_Source data_
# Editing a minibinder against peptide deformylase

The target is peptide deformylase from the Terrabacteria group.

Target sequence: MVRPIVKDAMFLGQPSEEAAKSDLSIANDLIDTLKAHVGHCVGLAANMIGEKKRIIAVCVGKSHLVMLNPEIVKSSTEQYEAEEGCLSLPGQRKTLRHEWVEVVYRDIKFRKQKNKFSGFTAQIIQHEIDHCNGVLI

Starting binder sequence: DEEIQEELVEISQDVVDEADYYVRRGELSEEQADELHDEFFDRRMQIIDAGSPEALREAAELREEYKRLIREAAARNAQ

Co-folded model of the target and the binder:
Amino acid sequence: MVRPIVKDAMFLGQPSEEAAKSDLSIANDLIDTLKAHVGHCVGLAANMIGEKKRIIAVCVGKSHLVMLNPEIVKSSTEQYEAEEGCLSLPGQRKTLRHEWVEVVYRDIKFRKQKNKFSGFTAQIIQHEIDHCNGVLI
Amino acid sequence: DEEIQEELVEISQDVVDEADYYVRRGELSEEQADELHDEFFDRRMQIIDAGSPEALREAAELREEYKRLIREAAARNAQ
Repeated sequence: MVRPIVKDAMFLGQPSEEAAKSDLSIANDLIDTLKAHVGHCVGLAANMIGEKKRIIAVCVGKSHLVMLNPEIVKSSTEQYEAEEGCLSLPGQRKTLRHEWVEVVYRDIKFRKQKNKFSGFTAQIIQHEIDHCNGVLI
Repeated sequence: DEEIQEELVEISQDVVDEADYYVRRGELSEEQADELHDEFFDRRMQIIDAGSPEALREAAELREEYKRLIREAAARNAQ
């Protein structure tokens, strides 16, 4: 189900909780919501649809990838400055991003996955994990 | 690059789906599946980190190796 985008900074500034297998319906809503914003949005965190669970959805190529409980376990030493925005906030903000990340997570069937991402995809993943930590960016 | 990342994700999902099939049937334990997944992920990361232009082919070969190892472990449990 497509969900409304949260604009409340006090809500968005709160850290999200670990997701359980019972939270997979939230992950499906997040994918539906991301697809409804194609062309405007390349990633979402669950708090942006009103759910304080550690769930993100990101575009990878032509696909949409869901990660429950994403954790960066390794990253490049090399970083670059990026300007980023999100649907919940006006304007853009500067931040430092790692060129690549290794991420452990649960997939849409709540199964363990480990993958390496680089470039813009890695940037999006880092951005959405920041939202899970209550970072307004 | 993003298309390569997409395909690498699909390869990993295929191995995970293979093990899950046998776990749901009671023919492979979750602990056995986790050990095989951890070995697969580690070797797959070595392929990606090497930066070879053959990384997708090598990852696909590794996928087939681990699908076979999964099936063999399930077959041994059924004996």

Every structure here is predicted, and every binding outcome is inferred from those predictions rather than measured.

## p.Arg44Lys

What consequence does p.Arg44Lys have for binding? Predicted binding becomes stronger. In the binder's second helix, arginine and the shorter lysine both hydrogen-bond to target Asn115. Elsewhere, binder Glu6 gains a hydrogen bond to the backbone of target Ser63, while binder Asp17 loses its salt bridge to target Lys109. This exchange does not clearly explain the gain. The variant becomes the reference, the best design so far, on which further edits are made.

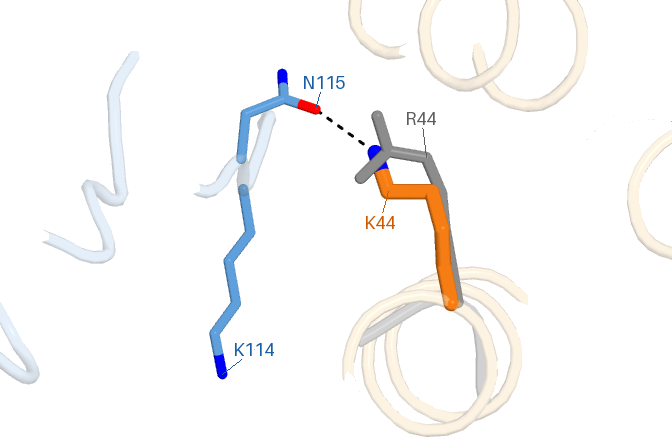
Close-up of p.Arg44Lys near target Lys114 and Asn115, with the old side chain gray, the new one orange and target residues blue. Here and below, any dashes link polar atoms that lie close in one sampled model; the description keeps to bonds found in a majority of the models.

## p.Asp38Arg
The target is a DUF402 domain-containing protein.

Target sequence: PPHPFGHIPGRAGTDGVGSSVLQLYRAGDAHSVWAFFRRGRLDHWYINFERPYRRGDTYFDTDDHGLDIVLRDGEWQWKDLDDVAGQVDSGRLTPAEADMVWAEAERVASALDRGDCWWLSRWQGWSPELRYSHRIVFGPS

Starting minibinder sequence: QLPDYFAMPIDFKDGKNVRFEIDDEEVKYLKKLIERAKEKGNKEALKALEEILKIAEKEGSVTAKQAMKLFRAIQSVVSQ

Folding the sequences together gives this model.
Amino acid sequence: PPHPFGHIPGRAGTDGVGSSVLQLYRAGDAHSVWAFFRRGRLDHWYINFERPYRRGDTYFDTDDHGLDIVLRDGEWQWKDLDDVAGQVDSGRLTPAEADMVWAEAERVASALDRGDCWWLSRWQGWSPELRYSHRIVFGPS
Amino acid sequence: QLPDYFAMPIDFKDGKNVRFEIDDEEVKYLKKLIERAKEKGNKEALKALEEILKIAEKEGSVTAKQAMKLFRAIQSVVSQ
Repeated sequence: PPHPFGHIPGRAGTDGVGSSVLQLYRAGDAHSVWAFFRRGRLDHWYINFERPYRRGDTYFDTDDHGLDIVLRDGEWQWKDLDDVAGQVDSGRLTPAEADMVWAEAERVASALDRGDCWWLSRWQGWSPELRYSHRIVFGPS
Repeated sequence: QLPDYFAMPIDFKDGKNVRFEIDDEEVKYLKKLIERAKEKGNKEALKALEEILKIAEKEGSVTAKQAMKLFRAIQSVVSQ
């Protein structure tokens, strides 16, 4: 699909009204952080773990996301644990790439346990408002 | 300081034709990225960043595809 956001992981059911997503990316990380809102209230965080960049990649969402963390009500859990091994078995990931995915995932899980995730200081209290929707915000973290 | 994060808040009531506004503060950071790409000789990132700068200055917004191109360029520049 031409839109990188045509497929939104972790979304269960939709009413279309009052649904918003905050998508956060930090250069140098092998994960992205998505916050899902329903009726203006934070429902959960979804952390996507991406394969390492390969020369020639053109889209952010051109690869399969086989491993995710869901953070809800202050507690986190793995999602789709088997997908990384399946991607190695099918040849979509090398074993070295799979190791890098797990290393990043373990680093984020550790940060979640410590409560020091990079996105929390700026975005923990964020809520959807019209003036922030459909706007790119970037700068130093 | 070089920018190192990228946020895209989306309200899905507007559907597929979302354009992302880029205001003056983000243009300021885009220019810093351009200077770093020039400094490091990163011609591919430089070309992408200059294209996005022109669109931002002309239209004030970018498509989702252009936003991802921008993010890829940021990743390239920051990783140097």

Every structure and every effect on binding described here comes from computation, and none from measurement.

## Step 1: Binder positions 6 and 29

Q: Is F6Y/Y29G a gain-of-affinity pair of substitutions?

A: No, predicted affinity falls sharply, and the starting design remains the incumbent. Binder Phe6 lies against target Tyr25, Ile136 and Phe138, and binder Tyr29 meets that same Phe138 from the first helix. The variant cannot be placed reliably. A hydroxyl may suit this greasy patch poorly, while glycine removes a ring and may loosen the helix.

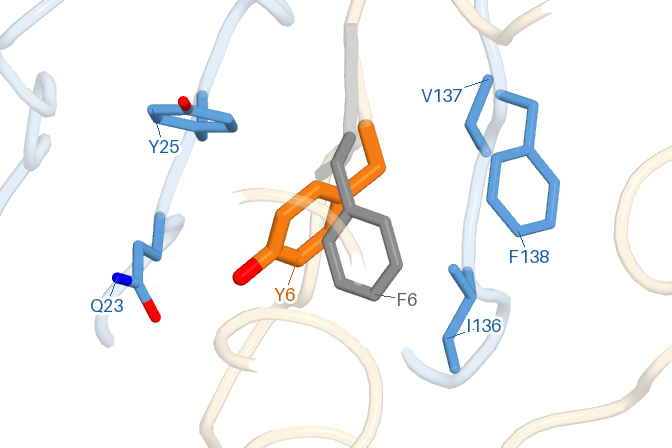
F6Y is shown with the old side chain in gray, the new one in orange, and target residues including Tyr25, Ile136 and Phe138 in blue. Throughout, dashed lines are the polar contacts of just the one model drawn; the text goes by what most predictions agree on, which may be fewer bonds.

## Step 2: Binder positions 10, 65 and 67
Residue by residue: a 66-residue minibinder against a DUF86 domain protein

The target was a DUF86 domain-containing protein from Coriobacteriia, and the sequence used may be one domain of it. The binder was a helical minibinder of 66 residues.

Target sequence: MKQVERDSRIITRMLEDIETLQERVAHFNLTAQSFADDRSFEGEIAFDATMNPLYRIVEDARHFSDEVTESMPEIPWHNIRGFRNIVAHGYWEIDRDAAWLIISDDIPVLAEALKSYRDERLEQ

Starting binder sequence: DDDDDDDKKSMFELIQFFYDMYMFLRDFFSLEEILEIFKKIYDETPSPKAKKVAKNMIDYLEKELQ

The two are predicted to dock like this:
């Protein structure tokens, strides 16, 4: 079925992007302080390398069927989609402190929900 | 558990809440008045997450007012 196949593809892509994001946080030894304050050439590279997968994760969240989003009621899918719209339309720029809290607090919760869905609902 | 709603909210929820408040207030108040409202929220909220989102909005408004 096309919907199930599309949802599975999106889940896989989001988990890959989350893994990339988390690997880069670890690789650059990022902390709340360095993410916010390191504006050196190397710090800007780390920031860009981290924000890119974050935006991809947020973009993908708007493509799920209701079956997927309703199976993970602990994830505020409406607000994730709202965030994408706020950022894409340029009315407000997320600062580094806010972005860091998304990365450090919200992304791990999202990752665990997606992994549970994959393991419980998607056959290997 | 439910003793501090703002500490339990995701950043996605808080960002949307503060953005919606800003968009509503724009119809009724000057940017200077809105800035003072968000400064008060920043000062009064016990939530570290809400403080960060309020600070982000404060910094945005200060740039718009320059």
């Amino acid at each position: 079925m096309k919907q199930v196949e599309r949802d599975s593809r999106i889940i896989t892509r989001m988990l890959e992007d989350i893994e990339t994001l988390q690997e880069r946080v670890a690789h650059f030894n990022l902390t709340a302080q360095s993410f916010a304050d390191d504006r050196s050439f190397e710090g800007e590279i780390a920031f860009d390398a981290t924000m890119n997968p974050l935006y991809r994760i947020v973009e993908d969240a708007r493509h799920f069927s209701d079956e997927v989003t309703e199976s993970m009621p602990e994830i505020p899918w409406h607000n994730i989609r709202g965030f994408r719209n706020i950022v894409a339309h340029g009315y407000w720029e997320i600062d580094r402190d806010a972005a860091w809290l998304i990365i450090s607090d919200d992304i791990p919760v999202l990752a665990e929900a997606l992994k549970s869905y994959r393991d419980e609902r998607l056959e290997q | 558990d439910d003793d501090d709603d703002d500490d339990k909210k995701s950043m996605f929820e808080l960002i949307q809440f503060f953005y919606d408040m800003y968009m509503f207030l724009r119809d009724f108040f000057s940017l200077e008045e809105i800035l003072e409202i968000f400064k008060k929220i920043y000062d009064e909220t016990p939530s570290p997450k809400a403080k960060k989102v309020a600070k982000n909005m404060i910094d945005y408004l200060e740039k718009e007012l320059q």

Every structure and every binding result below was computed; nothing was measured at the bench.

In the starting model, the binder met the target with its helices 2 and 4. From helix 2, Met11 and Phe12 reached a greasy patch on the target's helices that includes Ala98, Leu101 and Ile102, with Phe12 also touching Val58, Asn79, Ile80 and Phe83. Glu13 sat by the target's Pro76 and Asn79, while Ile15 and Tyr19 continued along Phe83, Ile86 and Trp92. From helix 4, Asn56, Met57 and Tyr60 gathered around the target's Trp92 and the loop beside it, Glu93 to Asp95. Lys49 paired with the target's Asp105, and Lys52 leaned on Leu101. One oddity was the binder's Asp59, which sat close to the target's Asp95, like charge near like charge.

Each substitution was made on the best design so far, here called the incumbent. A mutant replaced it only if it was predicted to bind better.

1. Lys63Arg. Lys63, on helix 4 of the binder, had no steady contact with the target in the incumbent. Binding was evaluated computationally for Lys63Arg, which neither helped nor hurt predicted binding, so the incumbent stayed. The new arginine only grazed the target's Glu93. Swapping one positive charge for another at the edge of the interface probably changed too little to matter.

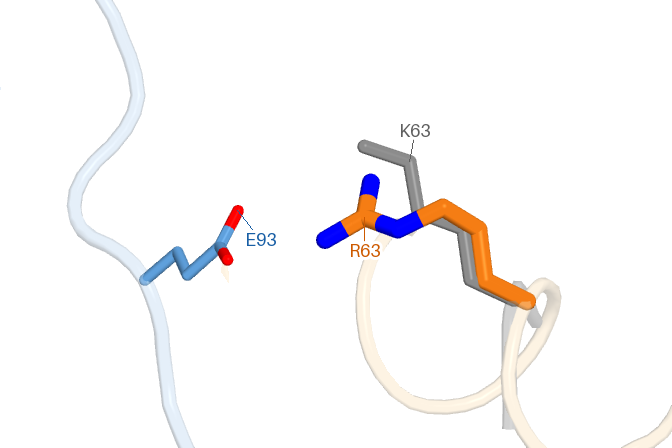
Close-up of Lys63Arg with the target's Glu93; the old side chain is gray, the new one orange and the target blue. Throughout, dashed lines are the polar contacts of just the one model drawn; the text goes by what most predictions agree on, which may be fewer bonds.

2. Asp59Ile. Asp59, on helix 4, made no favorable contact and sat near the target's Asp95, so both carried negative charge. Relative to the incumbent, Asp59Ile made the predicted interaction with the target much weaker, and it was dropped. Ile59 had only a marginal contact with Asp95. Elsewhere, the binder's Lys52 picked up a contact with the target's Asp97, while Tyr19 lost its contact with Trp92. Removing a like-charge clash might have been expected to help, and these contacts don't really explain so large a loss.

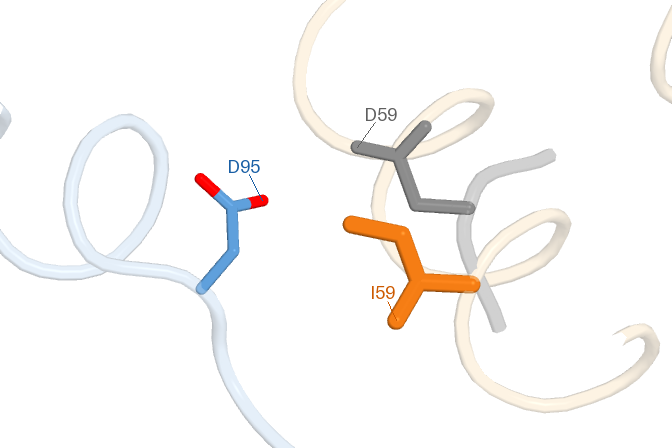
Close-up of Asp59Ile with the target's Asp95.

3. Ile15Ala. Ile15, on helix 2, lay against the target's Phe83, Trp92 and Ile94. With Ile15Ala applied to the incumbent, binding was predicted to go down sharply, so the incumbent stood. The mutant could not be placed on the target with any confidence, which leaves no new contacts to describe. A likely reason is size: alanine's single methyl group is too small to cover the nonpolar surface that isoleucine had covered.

_What the task requires_
Throughout the data, tally the lines that hold the string "gray" and report the tally alone.

_Output of the exercise_
3